#### WHAT THIS TASK INVOLVES
Return every entry exactly.

..............................

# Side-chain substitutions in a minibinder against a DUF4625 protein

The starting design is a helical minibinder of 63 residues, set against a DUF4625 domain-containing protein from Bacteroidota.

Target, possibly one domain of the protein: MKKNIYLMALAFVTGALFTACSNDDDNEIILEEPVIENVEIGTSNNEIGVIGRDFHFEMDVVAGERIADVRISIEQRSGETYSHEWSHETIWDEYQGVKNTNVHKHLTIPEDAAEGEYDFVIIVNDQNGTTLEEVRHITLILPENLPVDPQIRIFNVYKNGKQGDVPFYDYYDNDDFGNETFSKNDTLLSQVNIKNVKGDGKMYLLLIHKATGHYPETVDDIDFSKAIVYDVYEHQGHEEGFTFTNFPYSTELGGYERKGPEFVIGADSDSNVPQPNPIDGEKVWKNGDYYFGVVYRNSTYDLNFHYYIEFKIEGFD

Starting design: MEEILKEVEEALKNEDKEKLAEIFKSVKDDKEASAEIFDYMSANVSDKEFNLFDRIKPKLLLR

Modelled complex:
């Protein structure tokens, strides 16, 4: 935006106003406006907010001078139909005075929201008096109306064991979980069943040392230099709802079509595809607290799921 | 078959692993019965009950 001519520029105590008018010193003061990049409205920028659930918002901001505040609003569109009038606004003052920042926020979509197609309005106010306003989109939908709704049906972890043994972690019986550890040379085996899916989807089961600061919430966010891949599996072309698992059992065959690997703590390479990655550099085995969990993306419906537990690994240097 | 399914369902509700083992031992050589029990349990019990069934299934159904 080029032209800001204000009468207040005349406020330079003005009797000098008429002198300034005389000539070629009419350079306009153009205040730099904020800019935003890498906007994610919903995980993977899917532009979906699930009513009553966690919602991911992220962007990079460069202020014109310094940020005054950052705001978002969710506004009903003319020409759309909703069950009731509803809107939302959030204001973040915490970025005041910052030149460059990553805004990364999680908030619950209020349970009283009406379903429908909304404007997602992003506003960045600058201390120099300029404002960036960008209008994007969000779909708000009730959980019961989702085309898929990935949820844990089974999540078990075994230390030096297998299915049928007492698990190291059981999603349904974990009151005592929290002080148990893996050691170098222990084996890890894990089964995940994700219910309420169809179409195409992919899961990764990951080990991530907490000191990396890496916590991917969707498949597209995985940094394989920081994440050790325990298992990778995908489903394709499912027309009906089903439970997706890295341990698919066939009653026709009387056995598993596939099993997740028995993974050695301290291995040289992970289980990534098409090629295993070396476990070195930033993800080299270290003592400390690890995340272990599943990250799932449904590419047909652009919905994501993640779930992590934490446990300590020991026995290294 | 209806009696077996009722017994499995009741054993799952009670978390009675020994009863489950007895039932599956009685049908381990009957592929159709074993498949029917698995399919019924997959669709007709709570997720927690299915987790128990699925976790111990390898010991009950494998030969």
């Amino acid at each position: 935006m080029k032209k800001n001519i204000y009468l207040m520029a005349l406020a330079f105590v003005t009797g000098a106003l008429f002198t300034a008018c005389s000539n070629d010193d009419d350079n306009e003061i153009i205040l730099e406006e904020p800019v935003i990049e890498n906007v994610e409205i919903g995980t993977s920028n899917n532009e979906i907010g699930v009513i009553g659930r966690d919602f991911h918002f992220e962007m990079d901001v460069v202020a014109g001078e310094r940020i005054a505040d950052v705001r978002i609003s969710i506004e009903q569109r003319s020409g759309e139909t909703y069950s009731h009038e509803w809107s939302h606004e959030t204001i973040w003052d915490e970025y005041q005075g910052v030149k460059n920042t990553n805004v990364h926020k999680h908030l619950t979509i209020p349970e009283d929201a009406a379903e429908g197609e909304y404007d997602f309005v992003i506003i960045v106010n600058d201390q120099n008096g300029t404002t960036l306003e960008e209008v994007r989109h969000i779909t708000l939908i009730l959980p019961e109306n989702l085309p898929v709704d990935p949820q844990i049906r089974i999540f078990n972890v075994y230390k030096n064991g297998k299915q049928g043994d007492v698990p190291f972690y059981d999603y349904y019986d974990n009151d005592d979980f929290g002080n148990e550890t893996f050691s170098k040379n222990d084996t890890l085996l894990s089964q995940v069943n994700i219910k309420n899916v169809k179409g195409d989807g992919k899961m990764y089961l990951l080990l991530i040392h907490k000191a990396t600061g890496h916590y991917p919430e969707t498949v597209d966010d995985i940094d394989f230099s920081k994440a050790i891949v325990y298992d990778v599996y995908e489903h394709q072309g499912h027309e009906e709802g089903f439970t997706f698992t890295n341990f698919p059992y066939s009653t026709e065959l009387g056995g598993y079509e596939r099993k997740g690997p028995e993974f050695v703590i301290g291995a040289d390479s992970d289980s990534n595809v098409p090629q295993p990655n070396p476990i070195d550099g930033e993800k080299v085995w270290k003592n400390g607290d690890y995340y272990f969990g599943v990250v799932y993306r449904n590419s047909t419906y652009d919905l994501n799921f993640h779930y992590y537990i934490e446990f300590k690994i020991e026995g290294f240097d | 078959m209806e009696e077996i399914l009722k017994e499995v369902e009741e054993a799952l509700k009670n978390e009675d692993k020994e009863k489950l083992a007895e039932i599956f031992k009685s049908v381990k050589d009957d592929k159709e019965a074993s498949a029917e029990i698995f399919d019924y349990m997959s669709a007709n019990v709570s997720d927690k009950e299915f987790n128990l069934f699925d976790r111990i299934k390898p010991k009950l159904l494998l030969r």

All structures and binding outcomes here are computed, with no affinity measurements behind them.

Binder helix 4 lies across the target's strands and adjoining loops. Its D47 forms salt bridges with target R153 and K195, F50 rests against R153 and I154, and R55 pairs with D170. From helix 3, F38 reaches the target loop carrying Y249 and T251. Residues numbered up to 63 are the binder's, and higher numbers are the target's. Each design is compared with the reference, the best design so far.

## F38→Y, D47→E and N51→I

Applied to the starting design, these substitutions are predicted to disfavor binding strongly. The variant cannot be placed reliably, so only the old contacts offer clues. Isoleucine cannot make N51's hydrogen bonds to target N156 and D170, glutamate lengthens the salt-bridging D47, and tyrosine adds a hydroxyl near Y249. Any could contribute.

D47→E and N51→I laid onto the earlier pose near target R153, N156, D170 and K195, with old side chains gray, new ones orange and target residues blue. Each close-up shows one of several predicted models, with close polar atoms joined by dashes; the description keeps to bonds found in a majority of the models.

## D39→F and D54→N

..............................

#### SOLUTION TO THIS PROBLEM
# Side-chain substitutions in a minibinder against a DUF4625 protein

The starting design is a helical minibinder of 63 residues, set against a DUF4625 domain-containing protein from Bacteroidota.

Target, possibly one domain of the protein: MKKNIYLMALAFVTGALFTACSNDDDNEIILEEPVIENVEIGTSNNEIGVIGRDFHFEMDVVAGERIADVRISIEQRSGETYSHEWSHETIWDEYQGVKNTNVHKHLTIPEDAAEGEYDFVIIVNDQNGTTLEEVRHITLILPENLPVDPQIRIFNVYKNGKQGDVPFYDYYDNDDFGNETFSKNDTLLSQVNIKNVKGDGKMYLLLIHKATGHYPETVDDIDFSKAIVYDVYEHQGHEEGFTFTNFPYSTELGGYERKGPEFVIGADSDSNVPQPNPIDGEKVWKNGDYYFGVVYRNSTYDLNFHYYIEFKIEGFD

Starting design: MEEILKEVEEALKNEDKEKLAEIFKSVKDDKEASAEIFDYMSANVSDKEFNLFDRIKPKLLLR

Modelled complex:
């Protein structure tokens, strides 16, 4: 935006106003406006907010001078139909005075929201008096109306064991979980069943040392230099709802079509595809607290799921 | 078959692993019965009950 001519520029105590008018010193003061990049409205920028659930918002901001505040609003569109009038606004003052920042926020979509197609309005106010306003989109939908709704049906972890043994972690019986550890040379085996899916989807089961600061919430966010891949599996072309698992059992065959690997703590390479990655550099085995969990993306419906537990690994240097 | 399914369902509700083992031992050589029990349990019990069934299934159904 080029032209800001204000009468207040005349406020330079003005009797000098008429002198300034005389000539070629009419350079306009153009205040730099904020800019935003890498906007994610919903995980993977899917532009979906699930009513009553966690919602991911992220962007990079460069202020014109310094940020005054950052705001978002969710506004009903003319020409759309909703069950009731509803809107939302959030204001973040915490970025005041910052030149460059990553805004990364999680908030619950209020349970009283009406379903429908909304404007997602992003506003960045600058201390120099300029404002960036960008209008994007969000779909708000009730959980019961989702085309898929990935949820844990089974999540078990075994230390030096297998299915049928007492698990190291059981999603349904974990009151005592929290002080148990893996050691170098222990084996890890894990089964995940994700219910309420169809179409195409992919899961990764990951080990991530907490000191990396890496916590991917969707498949597209995985940094394989920081994440050790325990298992990778995908489903394709499912027309009906089903439970997706890295341990698919066939009653026709009387056995598993596939099993997740028995993974050695301290291995040289992970289980990534098409090629295993070396476990070195930033993800080299270290003592400390690890995340272990599943990250799932449904590419047909652009919905994501993640779930992590934490446990300590020991026995290294 | 209806009696077996009722017994499995009741054993799952009670978390009675020994009863489950007895039932599956009685049908381990009957592929159709074993498949029917698995399919019924997959669709007709709570997720927690299915987790128990699925976790111990390898010991009950494998030969």
């Amino acid at each position: 935006m080029k032209k800001n001519i204000y009468l207040m520029a005349l406020a330079f105590v003005t009797g000098a106003l008429f002198t300034a008018c005389s000539n070629d010193d009419d350079n306009e003061i153009i205040l730099e406006e904020p800019v935003i990049e890498n906007v994610e409205i919903g995980t993977s920028n899917n532009e979906i907010g699930v009513i009553g659930r966690d919602f991911h918002f992220e962007m990079d901001v460069v202020a014109g001078e310094r940020i005054a505040d950052v705001r978002i609003s969710i506004e009903q569109r003319s020409g759309e139909t909703y069950s009731h009038e509803w809107s939302h606004e959030t204001i973040w003052d915490e970025y005041q005075g910052v030149k460059n920042t990553n805004v990364h926020k999680h908030l619950t979509i209020p349970e009283d929201a009406a379903e429908g197609e909304y404007d997602f309005v992003i506003i960045v106010n600058d201390q120099n008096g300029t404002t960036l306003e960008e209008v994007r989109h969000i779909t708000l939908i009730l959980p019961e109306n989702l085309p898929v709704d990935p949820q844990i049906r089974i999540f078990n972890v075994y230390k030096n064991g297998k299915q049928g043994d007492v698990p190291f972690y059981d999603y349904y019986d974990n009151d005592d979980f929290g002080n148990e550890t893996f050691s170098k040379n222990d084996t890890l085996l894990s089964q995940v069943n994700i219910k309420n899916v169809k179409g195409d989807g992919k899961m990764y089961l990951l080990l991530i040392h907490k000191a990396t600061g890496h916590y991917p919430e969707t498949v597209d966010d995985i940094d394989f230099s920081k994440a050790i891949v325990y298992d990778v599996y995908e489903h394709q072309g499912h027309e009906e709802g089903f439970t997706f698992t890295n341990f698919p059992y066939s009653t026709e065959l009387g056995g598993y079509e596939r099993k997740g690997p028995e993974f050695v703590i301290g291995a040289d390479s992970d289980s990534n595809v098409p090629q295993p990655n070396p476990i070195d550099g930033e993800k080299v085995w270290k003592n400390g607290d690890y995340y272990f969990g599943v990250v799932y993306r449904n590419s047909t419906y652009d919905l994501n799921f993640h779930y992590y537990i934490e446990f300590k690994i020991e026995g290294f240097d | 078959m209806e009696e077996i399914l009722k017994e499995v369902e009741e054993a799952l509700k009670n978390e009675d692993k020994e009863k489950l083992a007895e039932i599956f031992k009685s049908v381990k050589d009957d592929k159709e019965a074993s498949a029917e029990i698995f399919d019924y349990m997959s669709a007709n019990v709570s997720d927690k009950e299915f987790n128990l069934f699925d976790r111990i299934k390898p010991k009950l159904l494998l030969r």

All structures and binding outcomes here are computed, with no affinity measurements behind them.

Binder helix 4 lies across the target's strands and adjoining loops. Its D47 forms salt bridges with target R153 and K195, F50 rests against R153 and I154, and R55 pairs with D170. From helix 3, F38 reaches the target loop carrying Y249 and T251. Residues numbered up to 63 are the binder's, and higher numbers are the target's. Each design is compared with the reference, the best design so far.

## F38→Y, D47→E and N51→I

Applied to the starting design, these substitutions are predicted to disfavor binding strongly. The variant cannot be placed reliably, so only the old contacts offer clues. Isoleucine cannot make N51's hydrogen bonds to target N156 and D170, glutamate lengthens the salt-bridging D47, and tyrosine adds a hydroxyl near Y249. Any could contribute.

D47→E and N51→I laid onto the earlier pose near target R153, N156, D170 and K195, with old side chains gray, new ones orange and target residues blue. Each close-up shows one of several predicted models, with close polar atoms joined by dashes; the description keeps to bonds found in a majority of the models.

## D39→F and D54→N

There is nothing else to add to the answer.